合計で20個の寓話・昔話のあらすじを紹介したあとに、それぞれ一般的にどんな読まれ方・教訓が引き出されているかを確認し、それとは別角度での池上彰氏や佐藤優氏の独自の解釈などが紹介される書籍構成となっている。

ある程度馴染み深い物語がある一方で、初見のものあったので、単純に知らない寓話・昔話を知ることができたという点も良かった。

個人的には浦島太郎の話での「会社こそ竜宮城」という解釈が面白かった。

「日常だと疑わない会社中心の生活が、実は一緒に踊ってくれる人がたくさんいる異界である」というのは、会社組織から離れるタイミングが絶対に来ることからも頭の片隅に置いておくべきことだと感じる。

「当たり前の日常だと思っていることが必ずしもそうではない」という視点は、寓話・昔話といった物語をベースにしておくと記憶にも定着しやすいし、折に触れて思い出しやすいのもメリットか。

また本書の終盤において語られる「現下の日本社会が直面する最大の思想的危機はニヒリズム」というのも興味深かった。

「『人間はどうせいつかは死ぬ。死んだら無になる』という諦めから、自らの人生に真面目に取り組もうとしない」という指摘は自分自身にも当てはまるように感じてしまい耳が痛い気分。

ただ、このあたりは「努力が必ずしも実になるものではない」という諦念と結びついているような気がしなくもない。

会社に対してフルコミットするが、それがなくなったときに空っぽになる。

ある種の諦念を持っていればそういったリスクを回避できるものの、それは自分自身の人生に対しても真面目に取り組みづらくする側面が出てくるように思う。

右肩上がりの時代に会社や組織に全力投球することが多くの人にとって理に適っていた時代から、そういったフルコミットがリスクと認識されることで回避術としてのニヒリズム的な態度を取る時代へと変化したとも言えそう。

ただ、そのニヒリズム的態度が今度は話者の誠実性を欠き、自分自身の人生に対しても真面目に取り組まなくなってしまうという弊害をもたらしている・・。

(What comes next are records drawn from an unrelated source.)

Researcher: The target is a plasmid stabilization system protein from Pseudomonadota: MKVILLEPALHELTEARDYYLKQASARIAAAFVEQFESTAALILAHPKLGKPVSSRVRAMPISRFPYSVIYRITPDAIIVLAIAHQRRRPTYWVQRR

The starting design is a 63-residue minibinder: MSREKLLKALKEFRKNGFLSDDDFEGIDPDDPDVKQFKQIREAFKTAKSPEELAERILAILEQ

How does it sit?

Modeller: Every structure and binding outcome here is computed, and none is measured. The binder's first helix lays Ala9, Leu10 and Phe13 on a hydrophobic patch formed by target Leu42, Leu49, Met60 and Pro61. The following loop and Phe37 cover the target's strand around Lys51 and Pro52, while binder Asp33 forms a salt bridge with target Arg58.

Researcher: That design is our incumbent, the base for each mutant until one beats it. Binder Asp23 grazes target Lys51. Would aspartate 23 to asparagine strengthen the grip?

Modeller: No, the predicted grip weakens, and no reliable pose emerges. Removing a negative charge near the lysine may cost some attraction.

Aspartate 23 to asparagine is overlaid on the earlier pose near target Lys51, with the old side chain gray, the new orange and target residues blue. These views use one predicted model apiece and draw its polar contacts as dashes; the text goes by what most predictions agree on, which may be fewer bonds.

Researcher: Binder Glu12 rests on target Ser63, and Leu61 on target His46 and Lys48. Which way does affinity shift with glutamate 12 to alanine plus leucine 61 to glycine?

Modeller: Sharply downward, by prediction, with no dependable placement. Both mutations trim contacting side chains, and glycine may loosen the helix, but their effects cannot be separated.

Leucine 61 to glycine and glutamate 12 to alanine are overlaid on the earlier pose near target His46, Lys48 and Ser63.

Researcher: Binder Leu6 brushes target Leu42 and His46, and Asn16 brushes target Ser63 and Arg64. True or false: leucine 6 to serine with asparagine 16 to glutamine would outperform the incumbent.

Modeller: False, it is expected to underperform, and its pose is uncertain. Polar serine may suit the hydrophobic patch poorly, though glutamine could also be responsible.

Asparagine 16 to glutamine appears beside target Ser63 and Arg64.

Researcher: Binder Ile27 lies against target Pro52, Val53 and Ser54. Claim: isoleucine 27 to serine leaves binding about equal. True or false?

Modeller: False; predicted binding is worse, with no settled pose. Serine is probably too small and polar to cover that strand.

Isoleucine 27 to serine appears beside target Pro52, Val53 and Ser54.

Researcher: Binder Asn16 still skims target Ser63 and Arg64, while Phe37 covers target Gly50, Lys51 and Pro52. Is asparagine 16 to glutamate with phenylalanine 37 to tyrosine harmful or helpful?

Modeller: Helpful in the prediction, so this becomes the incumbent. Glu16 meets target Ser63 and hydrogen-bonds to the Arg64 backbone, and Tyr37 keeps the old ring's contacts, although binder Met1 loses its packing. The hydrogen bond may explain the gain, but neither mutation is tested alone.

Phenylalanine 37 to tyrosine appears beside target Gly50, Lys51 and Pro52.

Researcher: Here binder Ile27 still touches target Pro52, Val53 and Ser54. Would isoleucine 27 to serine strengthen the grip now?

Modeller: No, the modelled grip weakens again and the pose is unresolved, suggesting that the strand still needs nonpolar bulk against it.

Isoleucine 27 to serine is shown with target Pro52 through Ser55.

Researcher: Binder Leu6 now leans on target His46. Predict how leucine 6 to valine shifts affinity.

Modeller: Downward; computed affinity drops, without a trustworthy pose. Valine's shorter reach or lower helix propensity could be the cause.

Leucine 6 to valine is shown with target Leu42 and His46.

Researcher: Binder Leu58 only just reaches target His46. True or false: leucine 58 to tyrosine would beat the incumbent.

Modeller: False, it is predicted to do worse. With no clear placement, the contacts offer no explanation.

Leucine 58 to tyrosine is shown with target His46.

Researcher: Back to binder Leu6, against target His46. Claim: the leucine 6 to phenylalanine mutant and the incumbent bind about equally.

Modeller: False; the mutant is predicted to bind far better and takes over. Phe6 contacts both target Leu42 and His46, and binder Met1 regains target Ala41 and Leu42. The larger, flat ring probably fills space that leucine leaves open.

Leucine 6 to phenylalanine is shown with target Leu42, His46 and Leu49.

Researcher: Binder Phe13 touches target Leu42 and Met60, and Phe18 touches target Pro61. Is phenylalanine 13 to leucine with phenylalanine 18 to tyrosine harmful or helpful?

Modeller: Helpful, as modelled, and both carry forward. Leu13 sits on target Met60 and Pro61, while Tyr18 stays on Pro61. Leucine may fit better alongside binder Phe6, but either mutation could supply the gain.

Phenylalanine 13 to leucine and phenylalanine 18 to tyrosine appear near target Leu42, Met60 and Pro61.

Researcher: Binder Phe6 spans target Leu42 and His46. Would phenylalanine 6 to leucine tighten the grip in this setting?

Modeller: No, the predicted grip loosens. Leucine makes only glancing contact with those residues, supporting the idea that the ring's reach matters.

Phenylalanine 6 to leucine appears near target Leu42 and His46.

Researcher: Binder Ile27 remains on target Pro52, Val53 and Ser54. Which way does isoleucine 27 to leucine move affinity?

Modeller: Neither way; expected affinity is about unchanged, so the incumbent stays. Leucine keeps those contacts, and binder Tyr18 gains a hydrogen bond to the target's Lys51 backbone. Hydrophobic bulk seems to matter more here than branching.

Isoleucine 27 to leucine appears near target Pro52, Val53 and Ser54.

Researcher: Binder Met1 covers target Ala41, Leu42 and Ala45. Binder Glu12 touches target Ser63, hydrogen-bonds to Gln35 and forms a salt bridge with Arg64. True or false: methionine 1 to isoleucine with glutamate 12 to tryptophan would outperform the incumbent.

要はバランスの問題なのだろうけど、中庸を取ることは難しいのかもしれない。

それではどういったスタンスで物事を見ていき、アクションを取るべきなのか。

その答えはきっとフルコミットとニヒリズムの間にあるはずだが、それはケースバイケースで答えは一つにはならないような気がしている。

これは各人がそれぞれどういった態度で望むべきか、それぞれのメリット・デメリットを踏まえながら、バランスを考えながら構築していくしかなさそう。。この態度は中途半端な気がして、あまり我が意を得たりという感じにはなりづらそうだが。

自分自身の仕事観や人生観をふと立ち止まって考えるきっかけになるので、そういった視点からもオススメできる1冊。